Malanyu (马兰峪镇 (馬蘭峪鎮, Mǎlányù Zhèn)) is a town approximately 30 km west of the city of Zunhua, Hebei, which administrates the town, and about 120 km from the Forbidden City in Beijing. It hosts the Eastern Qing Tombs, a site that is the final resting place of some of the Qing emperors and empresses. The 78 km2 site, known more widely as the Eastern Qing Tombs, is the burial place for 5 emperors, 15 empresses and 136 imperial concubines within 15 tombs, including the Shunzhi Emperor, the Kangxi Emperor, the Qianlong Emperor, and Empress Dowager Cixi. The town spans an area of 52.05 km2, and has a hukou population of 25,675 as of 2018.

== History ==

=== Ming Dynasty ===
Malanyu is home to the Yongwang Tower, a Ming-era tower.

=== Qing Dynasty ===
While on a hunting trip, the Shunzhi Emperor of the Qing dynasty, allegedly awestruck by the area's beauty, declared that he wished to be buried there. His successor, the Kangxi Emperor, began the construction of tombs on the site, now known as the Eastern Qing Tombs, in 1663. Kangxi, along with a team of both Manchu and Han planners, planned out the site, which includes a number of pathways, towers, temples, pavilions, arches, and sculptures. The Kangxi Emperor, after his reign, was buried at the site with his concubines.

=== 1928 Robbery ===
In 1928, the Eastern Qing Tombs were robbed in a large-scale looting orchestrated by local warlord Sun Dianying, and his subordinate, Tan Wenjiang. Despite widespread outrage at the looting, even by top Chinese officials, Sun faced no reprocussions.

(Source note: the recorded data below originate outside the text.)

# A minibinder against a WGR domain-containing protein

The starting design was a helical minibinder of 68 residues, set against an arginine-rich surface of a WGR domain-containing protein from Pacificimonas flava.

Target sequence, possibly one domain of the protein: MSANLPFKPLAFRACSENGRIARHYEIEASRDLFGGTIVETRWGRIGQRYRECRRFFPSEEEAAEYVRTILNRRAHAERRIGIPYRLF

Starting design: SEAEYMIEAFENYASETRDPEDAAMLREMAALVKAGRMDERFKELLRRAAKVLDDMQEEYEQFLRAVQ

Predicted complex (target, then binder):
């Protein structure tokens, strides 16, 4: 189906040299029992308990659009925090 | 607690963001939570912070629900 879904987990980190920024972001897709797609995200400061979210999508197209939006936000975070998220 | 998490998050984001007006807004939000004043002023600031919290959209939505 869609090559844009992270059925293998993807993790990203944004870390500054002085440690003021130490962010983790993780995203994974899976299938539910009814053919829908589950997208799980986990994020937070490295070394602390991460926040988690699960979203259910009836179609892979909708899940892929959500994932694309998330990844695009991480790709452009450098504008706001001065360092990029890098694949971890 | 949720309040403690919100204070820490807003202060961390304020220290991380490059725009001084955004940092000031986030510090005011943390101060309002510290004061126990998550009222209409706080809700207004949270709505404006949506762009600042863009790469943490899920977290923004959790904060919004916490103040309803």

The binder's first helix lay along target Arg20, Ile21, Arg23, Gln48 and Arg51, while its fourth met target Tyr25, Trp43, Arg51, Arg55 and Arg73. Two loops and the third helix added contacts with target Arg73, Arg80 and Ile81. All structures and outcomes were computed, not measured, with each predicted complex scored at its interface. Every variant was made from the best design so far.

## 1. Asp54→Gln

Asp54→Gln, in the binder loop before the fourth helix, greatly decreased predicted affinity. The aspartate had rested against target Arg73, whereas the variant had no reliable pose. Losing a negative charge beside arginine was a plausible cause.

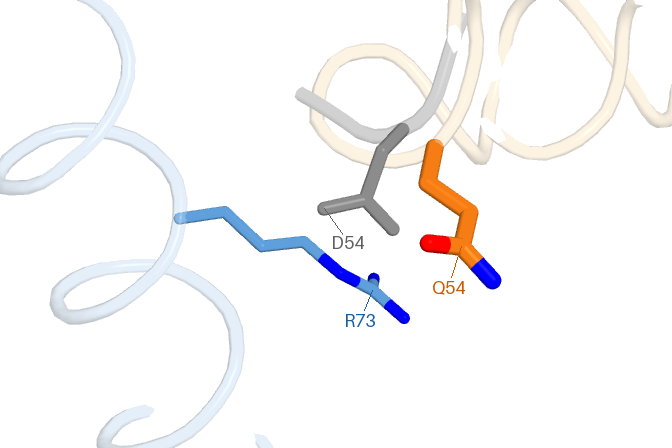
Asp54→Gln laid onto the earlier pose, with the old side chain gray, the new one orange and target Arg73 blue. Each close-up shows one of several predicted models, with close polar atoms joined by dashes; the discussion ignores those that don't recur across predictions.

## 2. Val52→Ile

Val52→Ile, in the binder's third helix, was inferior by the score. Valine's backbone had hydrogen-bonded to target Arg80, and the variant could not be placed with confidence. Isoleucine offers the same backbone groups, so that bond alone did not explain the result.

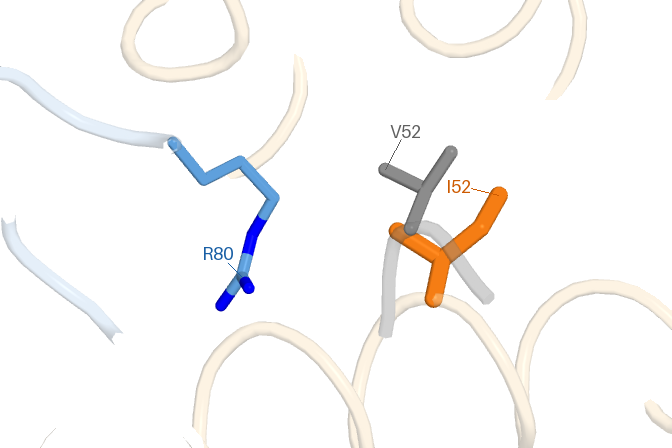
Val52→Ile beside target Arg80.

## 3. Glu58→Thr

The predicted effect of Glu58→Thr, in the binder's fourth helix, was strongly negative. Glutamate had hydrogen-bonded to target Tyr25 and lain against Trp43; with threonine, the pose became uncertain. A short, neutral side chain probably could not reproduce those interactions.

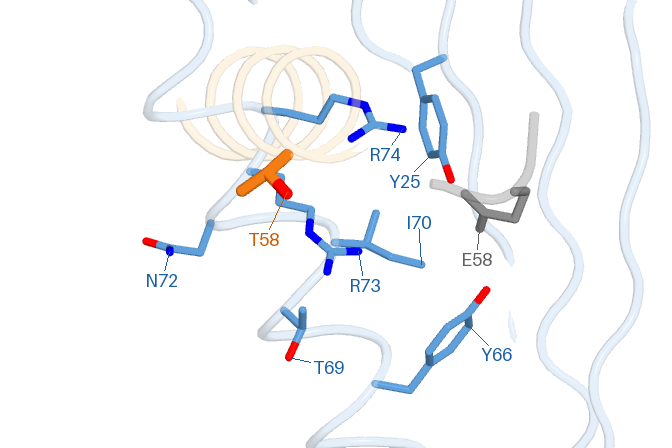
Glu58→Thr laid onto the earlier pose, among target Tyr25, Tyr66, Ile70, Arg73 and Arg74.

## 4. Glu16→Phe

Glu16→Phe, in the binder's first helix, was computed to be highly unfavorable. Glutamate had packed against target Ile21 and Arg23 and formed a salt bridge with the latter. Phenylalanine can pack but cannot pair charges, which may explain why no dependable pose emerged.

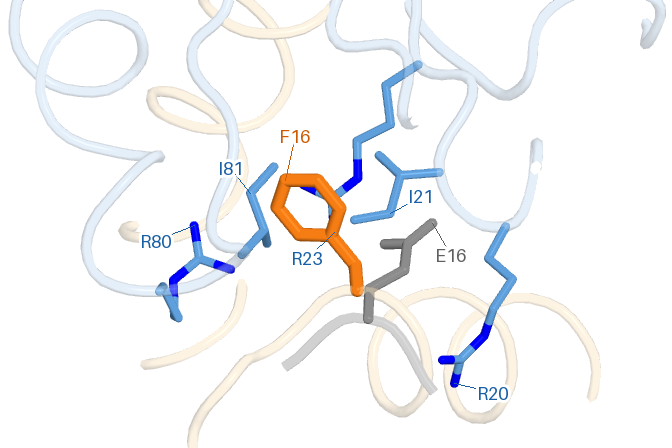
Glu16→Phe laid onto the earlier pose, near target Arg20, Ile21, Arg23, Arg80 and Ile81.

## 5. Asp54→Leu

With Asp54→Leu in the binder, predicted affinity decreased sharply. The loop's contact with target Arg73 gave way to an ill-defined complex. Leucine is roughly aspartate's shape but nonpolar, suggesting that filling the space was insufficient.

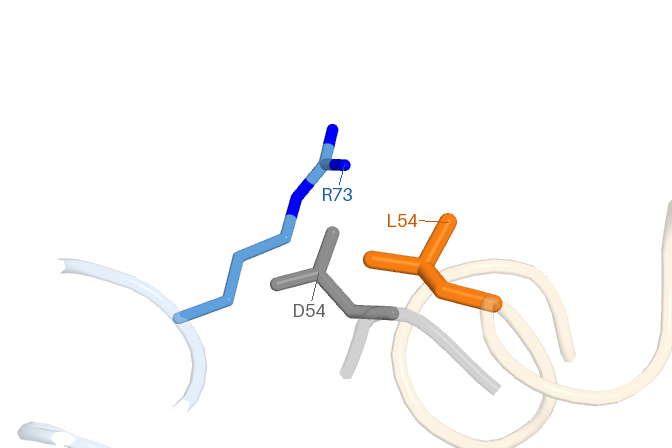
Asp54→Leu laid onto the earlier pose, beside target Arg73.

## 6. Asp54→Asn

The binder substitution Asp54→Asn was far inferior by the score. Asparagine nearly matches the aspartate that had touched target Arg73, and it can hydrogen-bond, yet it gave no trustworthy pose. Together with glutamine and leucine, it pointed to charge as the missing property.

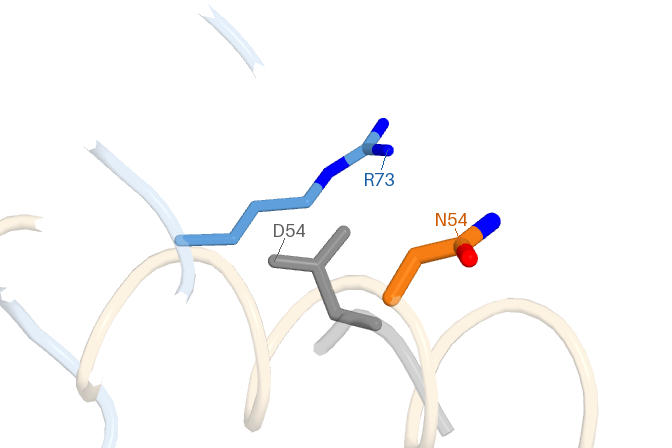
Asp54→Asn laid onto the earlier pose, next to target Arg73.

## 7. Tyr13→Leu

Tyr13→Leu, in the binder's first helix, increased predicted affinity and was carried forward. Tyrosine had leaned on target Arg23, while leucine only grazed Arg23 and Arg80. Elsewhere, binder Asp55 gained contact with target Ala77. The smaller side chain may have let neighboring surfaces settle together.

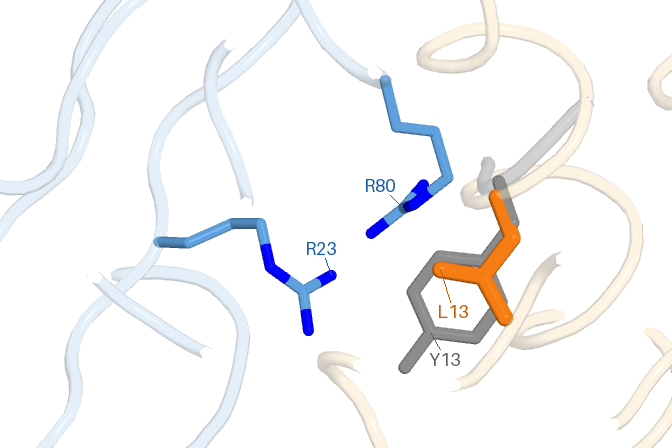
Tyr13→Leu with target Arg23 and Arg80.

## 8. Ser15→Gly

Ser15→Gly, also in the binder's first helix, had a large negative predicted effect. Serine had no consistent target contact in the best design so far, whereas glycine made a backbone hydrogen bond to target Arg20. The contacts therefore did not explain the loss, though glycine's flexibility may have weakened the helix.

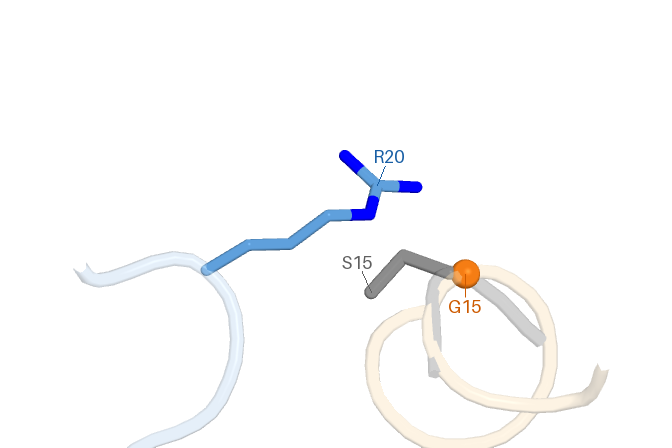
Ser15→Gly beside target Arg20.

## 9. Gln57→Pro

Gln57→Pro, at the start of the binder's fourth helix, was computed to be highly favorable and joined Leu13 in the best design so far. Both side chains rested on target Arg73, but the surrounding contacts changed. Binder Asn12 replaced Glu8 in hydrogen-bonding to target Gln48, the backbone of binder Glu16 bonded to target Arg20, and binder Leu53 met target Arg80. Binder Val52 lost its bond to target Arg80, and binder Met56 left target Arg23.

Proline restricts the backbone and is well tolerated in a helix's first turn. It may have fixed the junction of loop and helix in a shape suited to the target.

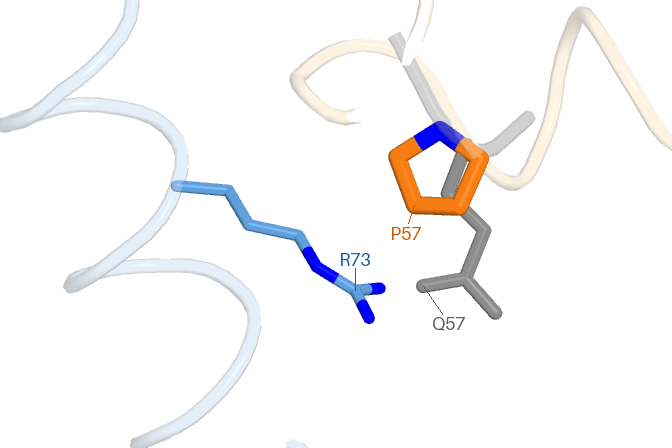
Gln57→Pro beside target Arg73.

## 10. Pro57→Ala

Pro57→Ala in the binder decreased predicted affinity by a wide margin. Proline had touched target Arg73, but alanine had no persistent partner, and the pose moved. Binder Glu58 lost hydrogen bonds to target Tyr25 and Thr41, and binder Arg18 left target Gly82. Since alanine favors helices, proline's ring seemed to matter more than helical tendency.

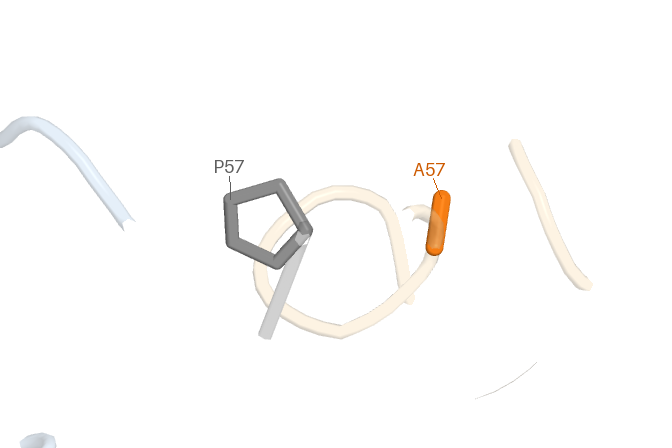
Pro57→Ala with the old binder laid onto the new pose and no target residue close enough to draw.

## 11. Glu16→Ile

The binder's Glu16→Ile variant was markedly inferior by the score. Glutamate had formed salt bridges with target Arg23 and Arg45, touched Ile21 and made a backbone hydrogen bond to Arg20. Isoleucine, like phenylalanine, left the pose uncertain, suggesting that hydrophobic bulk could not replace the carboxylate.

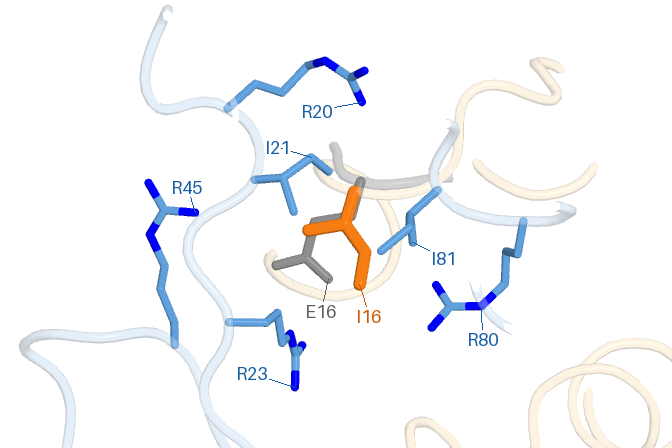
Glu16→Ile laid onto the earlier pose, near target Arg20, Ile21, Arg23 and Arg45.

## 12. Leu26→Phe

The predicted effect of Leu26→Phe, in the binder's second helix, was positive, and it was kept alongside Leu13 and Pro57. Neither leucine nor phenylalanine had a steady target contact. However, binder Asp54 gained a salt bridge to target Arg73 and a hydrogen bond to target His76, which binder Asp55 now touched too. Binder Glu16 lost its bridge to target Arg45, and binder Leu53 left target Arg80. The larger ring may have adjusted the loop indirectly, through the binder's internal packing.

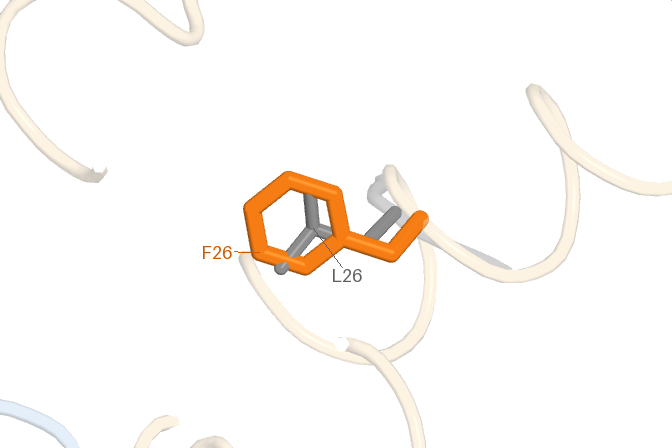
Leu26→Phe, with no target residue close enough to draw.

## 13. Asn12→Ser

==Administrative divisions==
Malanyu is divided into 1 neighborhood committee and 25 administrative villages. There are 30 natural villages (自然村) in Malanyu.

== Demographics ==
Malanyu is one of the two minority-majority towns in Zunhua, with Han Chinese constituting only 13% of the town's population. While most of the people in Malanyu are ethnically Manchu, there are also significant Mongol and Hui populations.